但他轻车熟路地找到了自己的墓碑。
黑白照片上的自己确实面黄肌瘦,眼窝凹陷,像袁原描述的那样。
脚步声在他身后不远处停下来,没有更靠近。
幼危转头:“你让人跟踪我?”
这个点几乎不可能再有人来墓园,哪怕是来看亲人。周围到处都是阴森森的,有些恐怖。就算是云执鹰,也不可能过来。
唯一解释就是云执鹰知道他的行踪,就像自己会找人调查他一样,估计从一开始,云执鹰就在调查他。
云执鹰没有否认,语气没有任何起伏:“你刚走,袁原就给我打电话了,我一路追着你过来的。”
没有直接回答,就是默认。
那自己做的那些事,云执鹰肯定也知道了,其实根本不用查,云执鹰也能猜到是自己做的,幼危想。
只是今天发生的事,实在让幼危想不通:“你救了他们?”
云执鹰说:“不是所有人,像袁原那样的人我会救,有些人心术不正,也不想我救。”
毕竟当云遮的艺术品,被卖掉,岂止是一辈子衣食无忧?只是那是有钱人的玩物,是商品,不像是个人。有些人选择当商品,有些商品选择当人。
幼危没有发现自己的声音带着颤:“为什么呢?你为什么这么做?”
你不是跟云遮一伙的吗?为什么还要救他们?
云执鹰:“我做什么了?”
幼危:“?”
不是,刚才不是已经承认了吗,怎么这么快就不认了?
云执鹰的变脸速度让幼危心头冒火,可同样的,也让他冷静下来。
幼危发现是自己太激动,一时没有留意,上一次见面,他和云执鹰之间可是闹了很大的不愉快。他才骂过云执鹰,怎么可能这么快就和颜悦色地说话?
他被带偏了。
于是幼危很快冷静下来,以极其平淡的语气问:“当然是帮助袁原,他背后那幅画,如果要清洗干净,不便宜吧。”

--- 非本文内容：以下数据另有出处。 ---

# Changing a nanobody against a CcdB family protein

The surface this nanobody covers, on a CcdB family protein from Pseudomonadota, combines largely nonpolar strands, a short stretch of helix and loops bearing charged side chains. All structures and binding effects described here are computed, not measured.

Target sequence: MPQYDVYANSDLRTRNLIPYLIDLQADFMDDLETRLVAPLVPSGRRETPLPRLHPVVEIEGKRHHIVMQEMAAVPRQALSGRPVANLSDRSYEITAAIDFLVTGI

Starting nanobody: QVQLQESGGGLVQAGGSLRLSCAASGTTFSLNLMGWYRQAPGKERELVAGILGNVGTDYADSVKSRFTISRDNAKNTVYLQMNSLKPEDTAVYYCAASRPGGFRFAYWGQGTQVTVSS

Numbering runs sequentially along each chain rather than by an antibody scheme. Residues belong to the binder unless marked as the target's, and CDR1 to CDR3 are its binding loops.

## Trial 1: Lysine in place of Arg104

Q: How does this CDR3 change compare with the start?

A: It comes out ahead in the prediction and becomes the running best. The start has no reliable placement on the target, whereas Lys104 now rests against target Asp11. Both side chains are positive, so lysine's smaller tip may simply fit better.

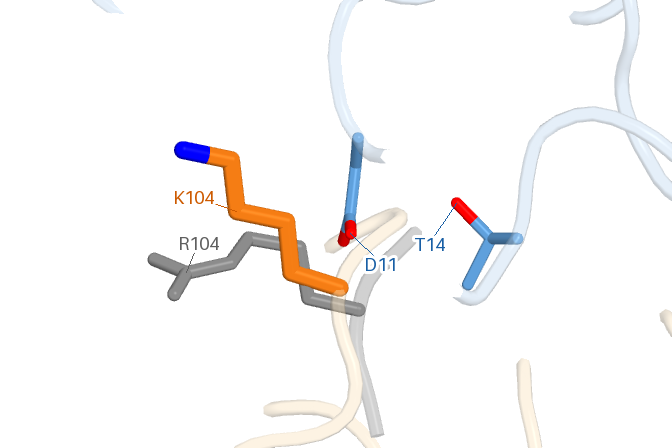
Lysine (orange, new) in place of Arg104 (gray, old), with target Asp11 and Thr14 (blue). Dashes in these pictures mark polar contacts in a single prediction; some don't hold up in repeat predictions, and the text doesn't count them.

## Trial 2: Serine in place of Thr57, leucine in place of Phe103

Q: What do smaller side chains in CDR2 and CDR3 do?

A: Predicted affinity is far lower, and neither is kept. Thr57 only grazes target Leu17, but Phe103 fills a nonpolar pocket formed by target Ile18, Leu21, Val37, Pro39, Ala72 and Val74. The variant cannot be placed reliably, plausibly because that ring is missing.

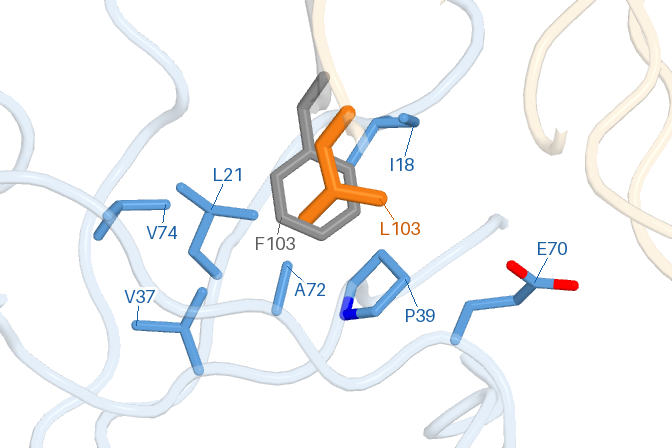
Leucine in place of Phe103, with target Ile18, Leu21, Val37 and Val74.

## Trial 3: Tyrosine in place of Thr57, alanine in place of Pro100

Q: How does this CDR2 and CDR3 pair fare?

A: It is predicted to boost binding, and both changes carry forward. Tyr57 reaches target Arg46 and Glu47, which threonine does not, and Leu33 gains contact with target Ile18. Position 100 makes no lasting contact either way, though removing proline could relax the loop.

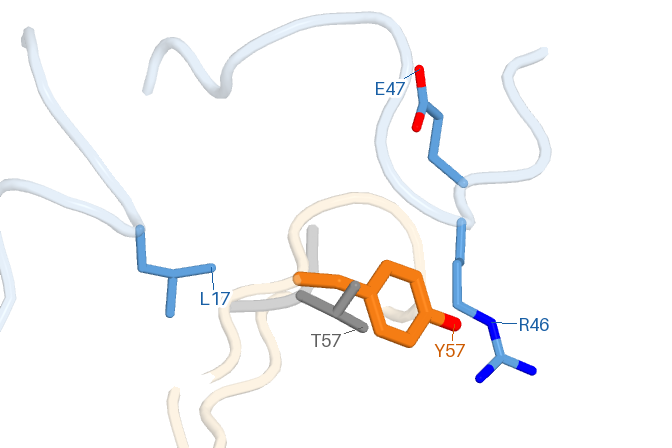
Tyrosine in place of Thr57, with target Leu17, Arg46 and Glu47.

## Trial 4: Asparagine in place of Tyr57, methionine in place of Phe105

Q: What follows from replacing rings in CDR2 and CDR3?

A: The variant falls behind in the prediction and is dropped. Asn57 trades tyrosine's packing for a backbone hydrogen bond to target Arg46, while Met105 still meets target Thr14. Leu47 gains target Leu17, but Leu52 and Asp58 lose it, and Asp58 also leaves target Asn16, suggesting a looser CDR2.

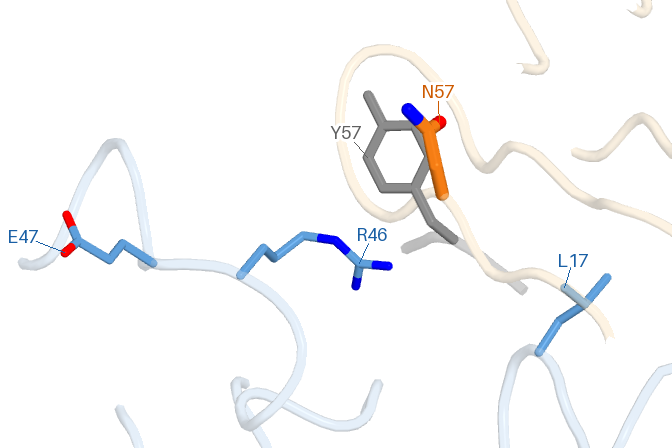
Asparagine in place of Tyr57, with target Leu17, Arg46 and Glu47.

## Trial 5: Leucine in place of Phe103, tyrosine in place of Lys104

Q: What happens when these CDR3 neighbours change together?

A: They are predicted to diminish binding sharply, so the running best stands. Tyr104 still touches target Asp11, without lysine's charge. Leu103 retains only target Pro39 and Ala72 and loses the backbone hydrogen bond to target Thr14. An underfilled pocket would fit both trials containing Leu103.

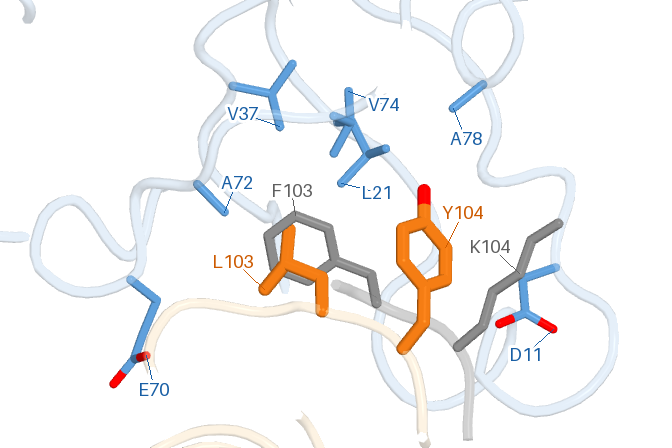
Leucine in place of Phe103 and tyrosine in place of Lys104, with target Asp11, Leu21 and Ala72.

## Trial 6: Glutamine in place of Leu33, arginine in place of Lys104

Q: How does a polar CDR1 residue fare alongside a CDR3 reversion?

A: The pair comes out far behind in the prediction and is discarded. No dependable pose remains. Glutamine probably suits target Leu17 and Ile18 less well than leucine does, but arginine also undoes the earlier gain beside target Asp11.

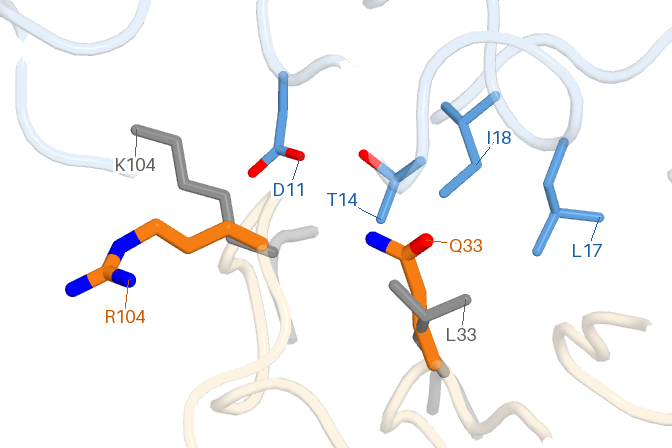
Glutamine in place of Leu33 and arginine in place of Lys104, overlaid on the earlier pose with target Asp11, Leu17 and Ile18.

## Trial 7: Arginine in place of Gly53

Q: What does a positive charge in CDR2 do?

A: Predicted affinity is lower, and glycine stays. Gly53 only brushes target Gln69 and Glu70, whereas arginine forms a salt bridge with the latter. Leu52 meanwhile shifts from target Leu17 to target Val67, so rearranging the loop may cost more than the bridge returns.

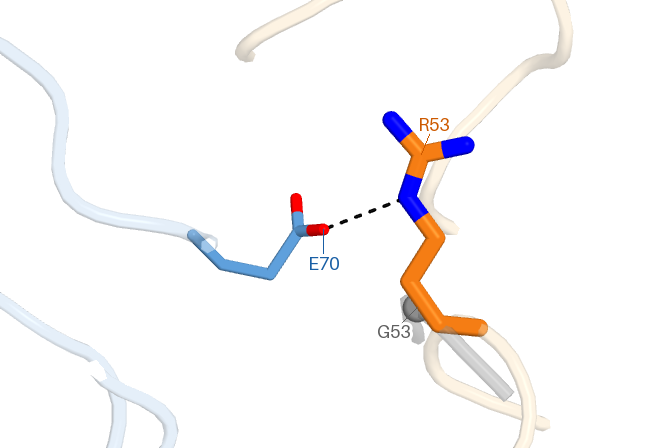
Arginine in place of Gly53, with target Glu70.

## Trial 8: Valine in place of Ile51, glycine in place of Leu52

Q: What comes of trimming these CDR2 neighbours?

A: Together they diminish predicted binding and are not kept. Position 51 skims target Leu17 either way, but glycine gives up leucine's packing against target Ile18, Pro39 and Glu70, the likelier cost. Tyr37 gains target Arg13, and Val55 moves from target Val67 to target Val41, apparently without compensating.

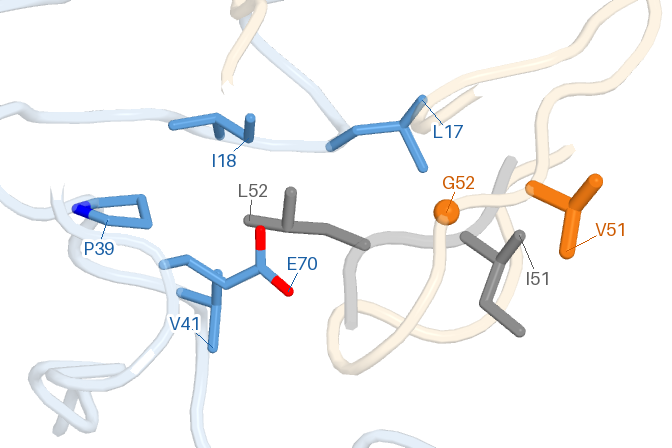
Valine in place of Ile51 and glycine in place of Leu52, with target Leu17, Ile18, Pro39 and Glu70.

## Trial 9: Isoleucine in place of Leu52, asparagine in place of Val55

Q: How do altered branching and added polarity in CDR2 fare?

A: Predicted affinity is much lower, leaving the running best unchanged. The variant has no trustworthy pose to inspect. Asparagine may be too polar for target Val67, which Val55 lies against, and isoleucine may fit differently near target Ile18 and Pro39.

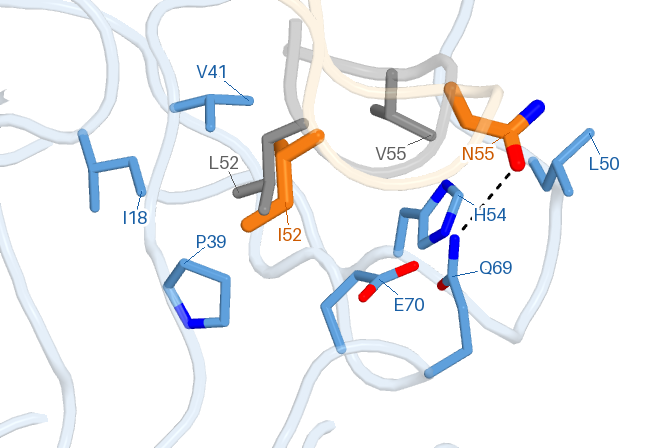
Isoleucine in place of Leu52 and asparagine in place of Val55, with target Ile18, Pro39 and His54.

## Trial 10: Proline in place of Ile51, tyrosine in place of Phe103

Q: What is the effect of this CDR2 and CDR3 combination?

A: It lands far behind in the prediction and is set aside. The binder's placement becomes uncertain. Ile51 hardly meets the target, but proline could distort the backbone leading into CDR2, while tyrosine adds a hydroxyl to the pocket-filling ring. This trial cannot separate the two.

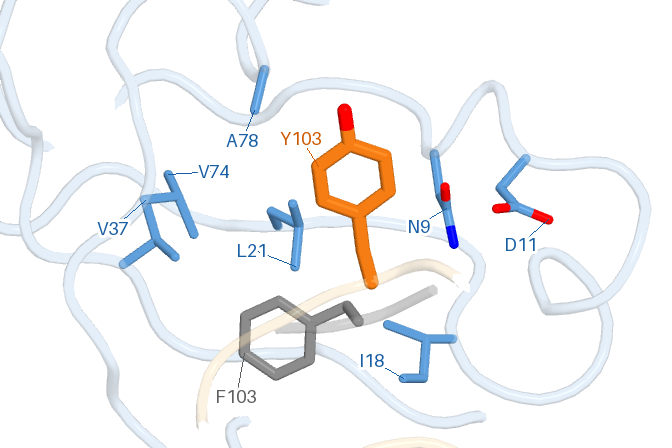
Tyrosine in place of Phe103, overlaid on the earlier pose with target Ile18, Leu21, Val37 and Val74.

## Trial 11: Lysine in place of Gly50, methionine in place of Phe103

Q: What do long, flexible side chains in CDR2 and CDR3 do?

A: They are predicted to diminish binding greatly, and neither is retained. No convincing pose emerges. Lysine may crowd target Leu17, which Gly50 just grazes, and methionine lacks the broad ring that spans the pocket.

云执鹰却说:“这是帮吗?你是不是误会什么了,那幅画我见过,很漂亮,艺术价值很高。”
幼危的双瞳情不自禁瞪大。
云执鹰似乎是笑了,但很快收敛下来,只是嘴角若有似无的弧度暴露了他的内心:“洗掉一幅画,就是帮助?不该是犯罪么,毕竟洗掉之后,一幅艺术品就没了。容小少爷,不觉得这种行为和强盗很像吗?”
什么艺术品!也配!不过是打着这种冠冕堂皇的名义,把活生生的人做成讨好权贵的玩物!
云执鹰明明知道,还说这种话!
幼危要被他气死了,但他清楚这人是在逼自己说实话,等着听自己承认明白画背后的含义,等着自己不打自招。